• Wibbitz Raises $8 Million to Automatically Create Short Videos From Text Articles

    Wibbitz, an Israeli text-to-video startup, has raised an $8 million Series B round led by NantMobile, with participation by existing investors. The funds will be used to expand into the U.S. via a new New York City office, headed by CEO and co-founder Zohar Dayan, who brought me up to speed on the company yesterday.

    Wibbitz uses natural language processing to quickly turn publishers' text articles into short videos. The process begins with Wibbitz's technology digesting the article via algorithms meant to emulate a human reader's behavior, identifying key people, main points and the theme, resulting in a summary of about 20% of the full article.

    Wibbitz then takes that information and repackages it into a script for the video.

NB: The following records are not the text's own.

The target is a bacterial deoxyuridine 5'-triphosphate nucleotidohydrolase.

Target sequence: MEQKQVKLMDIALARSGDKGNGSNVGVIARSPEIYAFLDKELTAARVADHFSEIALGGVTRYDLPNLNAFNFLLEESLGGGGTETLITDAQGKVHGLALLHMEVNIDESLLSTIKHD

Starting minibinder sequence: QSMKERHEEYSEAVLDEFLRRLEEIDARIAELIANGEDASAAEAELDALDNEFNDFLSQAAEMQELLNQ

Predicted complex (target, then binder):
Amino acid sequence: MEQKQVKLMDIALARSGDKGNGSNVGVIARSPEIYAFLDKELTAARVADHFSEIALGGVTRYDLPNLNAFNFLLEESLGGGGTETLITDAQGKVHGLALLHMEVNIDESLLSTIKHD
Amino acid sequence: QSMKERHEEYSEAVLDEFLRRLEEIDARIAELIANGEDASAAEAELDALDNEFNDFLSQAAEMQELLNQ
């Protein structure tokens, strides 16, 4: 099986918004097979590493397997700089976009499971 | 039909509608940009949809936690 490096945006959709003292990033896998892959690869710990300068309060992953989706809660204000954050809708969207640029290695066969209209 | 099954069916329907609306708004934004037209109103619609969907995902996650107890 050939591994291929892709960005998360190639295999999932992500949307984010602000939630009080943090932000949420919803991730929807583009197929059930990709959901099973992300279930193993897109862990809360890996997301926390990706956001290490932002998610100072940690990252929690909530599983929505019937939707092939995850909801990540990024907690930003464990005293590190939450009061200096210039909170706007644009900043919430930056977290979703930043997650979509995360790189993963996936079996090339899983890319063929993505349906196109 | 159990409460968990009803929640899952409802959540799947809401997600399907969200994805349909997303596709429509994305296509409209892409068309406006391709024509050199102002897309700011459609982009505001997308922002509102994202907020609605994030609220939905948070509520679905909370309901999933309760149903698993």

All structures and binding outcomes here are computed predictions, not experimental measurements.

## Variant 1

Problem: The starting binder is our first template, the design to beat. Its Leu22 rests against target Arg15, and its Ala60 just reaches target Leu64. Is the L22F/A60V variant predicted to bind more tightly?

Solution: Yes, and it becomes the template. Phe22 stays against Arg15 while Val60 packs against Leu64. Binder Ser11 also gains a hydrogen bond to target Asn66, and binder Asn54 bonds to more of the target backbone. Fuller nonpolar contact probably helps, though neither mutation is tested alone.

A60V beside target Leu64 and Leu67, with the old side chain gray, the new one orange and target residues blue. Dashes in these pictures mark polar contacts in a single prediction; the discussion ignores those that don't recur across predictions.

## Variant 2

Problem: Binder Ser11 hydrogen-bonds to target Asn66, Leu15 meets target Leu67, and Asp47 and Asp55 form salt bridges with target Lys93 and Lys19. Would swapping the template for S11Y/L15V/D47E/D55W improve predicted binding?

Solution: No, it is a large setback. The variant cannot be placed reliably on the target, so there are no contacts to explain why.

Next, Wibbitz taps into a catalog of licensed content from Getty, Reuters and others to add visual components as well as lower thirds, splash screens, etc. All of this takes approximately 10 seconds.

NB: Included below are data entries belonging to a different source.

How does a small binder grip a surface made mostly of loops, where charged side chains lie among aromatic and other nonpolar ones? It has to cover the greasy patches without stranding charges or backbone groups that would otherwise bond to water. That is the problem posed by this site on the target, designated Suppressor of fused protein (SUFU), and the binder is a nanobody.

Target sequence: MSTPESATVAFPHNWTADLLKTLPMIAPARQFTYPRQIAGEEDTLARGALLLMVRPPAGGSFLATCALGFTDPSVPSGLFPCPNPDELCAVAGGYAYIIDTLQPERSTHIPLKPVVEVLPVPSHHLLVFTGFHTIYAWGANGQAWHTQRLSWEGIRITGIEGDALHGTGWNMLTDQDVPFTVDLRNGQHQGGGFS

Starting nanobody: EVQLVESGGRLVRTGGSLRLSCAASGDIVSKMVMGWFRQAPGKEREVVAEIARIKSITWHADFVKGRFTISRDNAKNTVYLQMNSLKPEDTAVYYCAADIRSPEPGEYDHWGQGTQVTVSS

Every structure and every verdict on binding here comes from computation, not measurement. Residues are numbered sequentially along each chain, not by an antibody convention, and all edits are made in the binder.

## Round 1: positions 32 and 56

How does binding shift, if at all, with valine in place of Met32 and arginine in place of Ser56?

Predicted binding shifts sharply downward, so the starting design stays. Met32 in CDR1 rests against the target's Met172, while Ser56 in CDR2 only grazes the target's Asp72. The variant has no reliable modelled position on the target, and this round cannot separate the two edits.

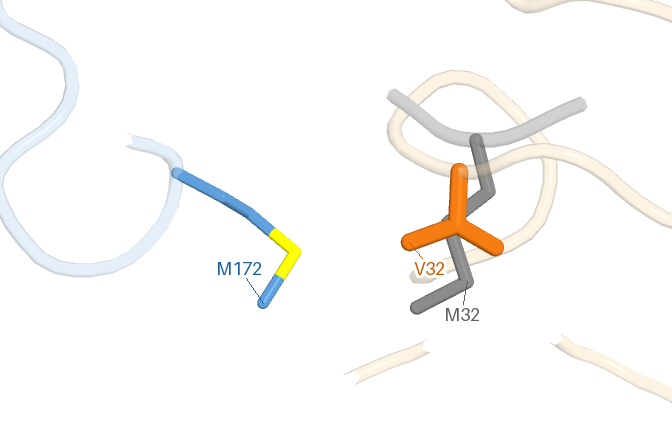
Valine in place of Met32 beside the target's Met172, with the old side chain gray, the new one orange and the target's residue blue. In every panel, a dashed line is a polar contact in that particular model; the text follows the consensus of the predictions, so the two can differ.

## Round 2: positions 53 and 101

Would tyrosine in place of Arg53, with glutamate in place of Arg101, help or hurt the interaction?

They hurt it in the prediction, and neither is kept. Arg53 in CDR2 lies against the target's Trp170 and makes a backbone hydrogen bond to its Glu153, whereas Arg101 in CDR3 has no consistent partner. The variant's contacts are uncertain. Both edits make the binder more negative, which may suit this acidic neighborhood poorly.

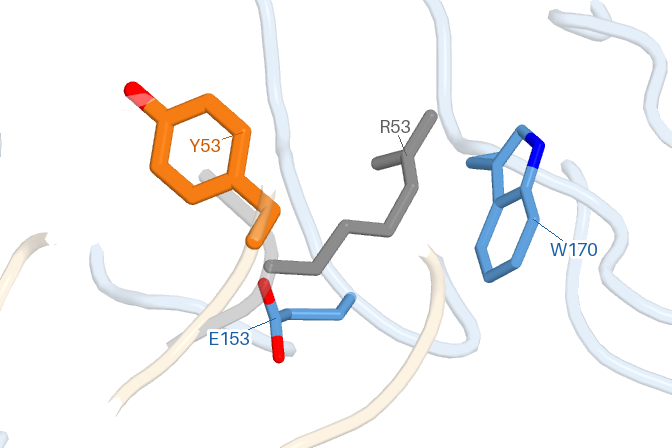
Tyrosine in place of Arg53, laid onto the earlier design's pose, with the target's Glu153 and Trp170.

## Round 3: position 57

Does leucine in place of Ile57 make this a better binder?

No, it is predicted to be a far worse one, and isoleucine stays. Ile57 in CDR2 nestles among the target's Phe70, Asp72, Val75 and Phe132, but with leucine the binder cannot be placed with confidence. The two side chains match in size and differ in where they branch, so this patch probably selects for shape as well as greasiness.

    At this point Wibbitz can either provide an automated voiceover to read the script, or farm out the voiceover work to its 24/7 network of voiceover artists, which Zohar said the vast majority of publishers choose to do.  Publishers can decide on any or all of four languages, English, Spanish, French or German, as well as options like male/female, etc. These voiceovers typically take 10 minutes to complete and then the video is ready to be published.

    Publishers also have access to a Control Room where they can monitor videos being created and modify them accordingly.

    Below is an example of a Wibbitz video, using its own press release today as the text article.


    To date, Wibbitz has focused mainly in EMEA and Asia, with publisher customers such as Times of India, FOCUS Online, Times of Israel, Costa Rica Today and others. These publishers typically embed the Wibbitz video summaries with the original text articles. Zohar said in the past 30 days, embeds have occurred on over 80 million pages.

    Wibbitz has two big value propositions to publishers: easily and inexpensively create high-quality videos and generate premium pre-roll video ad inventory. Since video CPMs are higher than display CPMs, substituting or augmenting text articles with video views is compelling for publishers. In addition, the videos can be distributed through social channels to drive incremental views and monetization, especially on mobile.

    There's also an interesting opportunity for customized ads to be programmatically inserted based on the content. For example, a weather report indicating snow in a certain geographic area could be a data signal to trigger an ad for snow shovels from a local retailer.

    Wibbitz's current business model is not to charge for the platform, but rather to do a revenue share with publishers, based on it selling the ads mainly through ad networks and exchanges. No doubt as larger publishers in the U.S. which have their own video sales teams adopt Wibbitz the model will shift to usage-based or licensing.